[Start of Attachment]

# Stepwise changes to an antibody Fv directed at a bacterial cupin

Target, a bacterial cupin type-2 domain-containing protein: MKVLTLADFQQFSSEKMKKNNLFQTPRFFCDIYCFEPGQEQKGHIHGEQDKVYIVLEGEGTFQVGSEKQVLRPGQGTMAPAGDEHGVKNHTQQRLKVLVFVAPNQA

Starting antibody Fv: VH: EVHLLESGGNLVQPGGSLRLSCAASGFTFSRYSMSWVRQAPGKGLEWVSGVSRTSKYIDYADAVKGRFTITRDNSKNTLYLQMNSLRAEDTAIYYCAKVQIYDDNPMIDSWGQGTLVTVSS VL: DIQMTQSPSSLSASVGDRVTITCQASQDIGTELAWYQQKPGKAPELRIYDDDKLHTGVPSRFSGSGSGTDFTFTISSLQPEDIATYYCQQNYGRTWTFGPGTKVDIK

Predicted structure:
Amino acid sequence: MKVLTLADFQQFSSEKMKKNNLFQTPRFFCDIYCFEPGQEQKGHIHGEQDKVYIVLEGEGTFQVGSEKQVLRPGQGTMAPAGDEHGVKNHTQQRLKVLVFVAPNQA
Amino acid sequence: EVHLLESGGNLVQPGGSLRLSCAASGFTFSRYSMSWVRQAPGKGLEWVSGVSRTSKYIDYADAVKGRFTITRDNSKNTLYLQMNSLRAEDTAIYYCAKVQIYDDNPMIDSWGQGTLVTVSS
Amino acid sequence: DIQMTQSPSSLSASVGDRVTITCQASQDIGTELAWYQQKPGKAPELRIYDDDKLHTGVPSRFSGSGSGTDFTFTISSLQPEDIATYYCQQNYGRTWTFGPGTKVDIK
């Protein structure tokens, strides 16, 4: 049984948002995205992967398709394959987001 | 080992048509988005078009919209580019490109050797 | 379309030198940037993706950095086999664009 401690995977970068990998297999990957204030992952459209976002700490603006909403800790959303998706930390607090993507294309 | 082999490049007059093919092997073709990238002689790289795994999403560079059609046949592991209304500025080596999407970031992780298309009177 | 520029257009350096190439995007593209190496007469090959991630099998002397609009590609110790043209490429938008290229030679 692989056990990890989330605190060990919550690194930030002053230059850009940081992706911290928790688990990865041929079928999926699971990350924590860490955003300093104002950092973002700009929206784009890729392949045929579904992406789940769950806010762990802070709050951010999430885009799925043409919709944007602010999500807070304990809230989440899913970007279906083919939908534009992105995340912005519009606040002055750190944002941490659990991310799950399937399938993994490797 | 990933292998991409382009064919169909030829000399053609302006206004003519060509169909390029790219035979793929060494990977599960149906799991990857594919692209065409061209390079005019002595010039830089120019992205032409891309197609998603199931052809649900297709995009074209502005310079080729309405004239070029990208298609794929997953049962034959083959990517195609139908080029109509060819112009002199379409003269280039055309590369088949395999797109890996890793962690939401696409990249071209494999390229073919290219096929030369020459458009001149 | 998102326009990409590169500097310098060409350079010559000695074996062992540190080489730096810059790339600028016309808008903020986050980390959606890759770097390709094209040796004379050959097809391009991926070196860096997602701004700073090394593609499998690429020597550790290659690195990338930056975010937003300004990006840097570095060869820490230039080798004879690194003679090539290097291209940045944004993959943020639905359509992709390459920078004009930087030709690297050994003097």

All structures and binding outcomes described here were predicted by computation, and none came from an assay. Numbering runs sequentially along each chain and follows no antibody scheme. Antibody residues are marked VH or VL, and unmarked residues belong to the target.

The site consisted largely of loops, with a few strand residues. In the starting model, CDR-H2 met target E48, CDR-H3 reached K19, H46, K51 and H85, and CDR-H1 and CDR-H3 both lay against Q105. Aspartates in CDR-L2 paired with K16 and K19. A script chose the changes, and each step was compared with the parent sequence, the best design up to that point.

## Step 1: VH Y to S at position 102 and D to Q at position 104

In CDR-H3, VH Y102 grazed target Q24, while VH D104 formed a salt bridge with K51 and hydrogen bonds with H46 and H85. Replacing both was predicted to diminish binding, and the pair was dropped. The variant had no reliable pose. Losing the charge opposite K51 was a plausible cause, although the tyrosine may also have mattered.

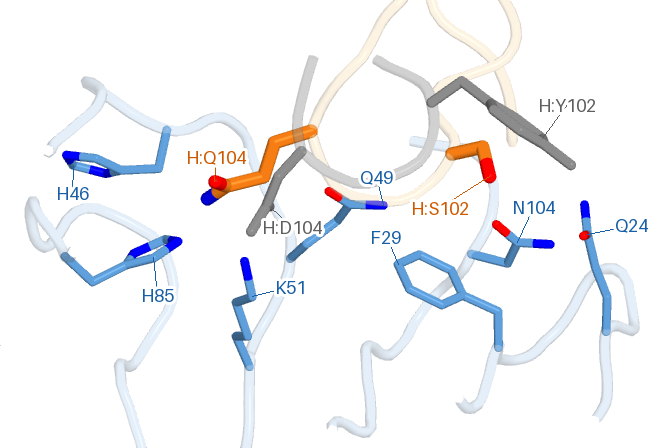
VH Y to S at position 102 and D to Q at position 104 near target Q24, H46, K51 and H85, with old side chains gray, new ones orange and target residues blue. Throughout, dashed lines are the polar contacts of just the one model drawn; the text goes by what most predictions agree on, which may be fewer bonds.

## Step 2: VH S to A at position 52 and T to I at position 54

[End of Attachment]

_WHAT YOU WILL DO_
Output the complete listing exactly. Pictures stay out.

_REPLY TO THE EXERCISE_
# Stepwise changes to an antibody Fv directed at a bacterial cupin

Target, a bacterial cupin type-2 domain-containing protein: MKVLTLADFQQFSSEKMKKNNLFQTPRFFCDIYCFEPGQEQKGHIHGEQDKVYIVLEGEGTFQVGSEKQVLRPGQGTMAPAGDEHGVKNHTQQRLKVLVFVAPNQA

Starting antibody Fv: VH: EVHLLESGGNLVQPGGSLRLSCAASGFTFSRYSMSWVRQAPGKGLEWVSGVSRTSKYIDYADAVKGRFTITRDNSKNTLYLQMNSLRAEDTAIYYCAKVQIYDDNPMIDSWGQGTLVTVSS VL: DIQMTQSPSSLSASVGDRVTITCQASQDIGTELAWYQQKPGKAPELRIYDDDKLHTGVPSRFSGSGSGTDFTFTISSLQPEDIATYYCQQNYGRTWTFGPGTKVDIK

Predicted structure:
Amino acid sequence: MKVLTLADFQQFSSEKMKKNNLFQTPRFFCDIYCFEPGQEQKGHIHGEQDKVYIVLEGEGTFQVGSEKQVLRPGQGTMAPAGDEHGVKNHTQQRLKVLVFVAPNQA
Amino acid sequence: EVHLLESGGNLVQPGGSLRLSCAASGFTFSRYSMSWVRQAPGKGLEWVSGVSRTSKYIDYADAVKGRFTITRDNSKNTLYLQMNSLRAEDTAIYYCAKVQIYDDNPMIDSWGQGTLVTVSS
Amino acid sequence: DIQMTQSPSSLSASVGDRVTITCQASQDIGTELAWYQQKPGKAPELRIYDDDKLHTGVPSRFSGSGSGTDFTFTISSLQPEDIATYYCQQNYGRTWTFGPGTKVDIK
């Protein structure tokens, strides 16, 4: 049984948002995205992967398709394959987001 | 080992048509988005078009919209580019490109050797 | 379309030198940037993706950095086999664009 401690995977970068990998297999990957204030992952459209976002700490603006909403800790959303998706930390607090993507294309 | 082999490049007059093919092997073709990238002689790289795994999403560079059609046949592991209304500025080596999407970031992780298309009177 | 520029257009350096190439995007593209190496007469090959991630099998002397609009590609110790043209490429938008290229030679 692989056990990890989330605190060990919550690194930030002053230059850009940081992706911290928790688990990865041929079928999926699971990350924590860490955003300093104002950092973002700009929206784009890729392949045929579904992406789940769950806010762990802070709050951010999430885009799925043409919709944007602010999500807070304990809230989440899913970007279906083919939908534009992105995340912005519009606040002055750190944002941490659990991310799950399937399938993994490797 | 990933292998991409382009064919169909030829000399053609302006206004003519060509169909390029790219035979793929060494990977599960149906799991990857594919692209065409061209390079005019002595010039830089120019992205032409891309197609998603199931052809649900297709995009074209502005310079080729309405004239070029990208298609794929997953049962034959083959990517195609139908080029109509060819112009002199379409003269280039055309590369088949395999797109890996890793962690939401696409990249071209494999390229073919290219096929030369020459458009001149 | 998102326009990409590169500097310098060409350079010559000695074996062992540190080489730096810059790339600028016309808008903020986050980390959606890759770097390709094209040796004379050959097809391009991926070196860096997602701004700073090394593609499998690429020597550790290659690195990338930056975010937003300004990006840097570095060869820490230039080798004879690194003679090539290097291209940045944004993959943020639905359509992709390459920078004009930087030709690297050994003097």

All structures and binding outcomes described here were predicted by computation, and none came from an assay. Numbering runs sequentially along each chain and follows no antibody scheme. Antibody residues are marked VH or VL, and unmarked residues belong to the target.

The site consisted largely of loops, with a few strand residues. In the starting model, CDR-H2 met target E48, CDR-H3 reached K19, H46, K51 and H85, and CDR-H1 and CDR-H3 both lay against Q105. Aspartates in CDR-L2 paired with K16 and K19. A script chose the changes, and each step was compared with the parent sequence, the best design up to that point.

## Step 1: VH Y to S at position 102 and D to Q at position 104

In CDR-H3, VH Y102 grazed target Q24, while VH D104 formed a salt bridge with K51 and hydrogen bonds with H46 and H85. Replacing both was predicted to diminish binding, and the pair was dropped. The variant had no reliable pose. Losing the charge opposite K51 was a plausible cause, although the tyrosine may also have mattered.

VH Y to S at position 102 and D to Q at position 104 near target Q24, H46, K51 and H85, with old side chains gray, new ones orange and target residues blue. Throughout, dashed lines are the polar contacts of just the one model drawn; the text goes by what most predictions agree on, which may be fewer bonds.

## Step 2: VH S to A at position 52 and T to I at position 54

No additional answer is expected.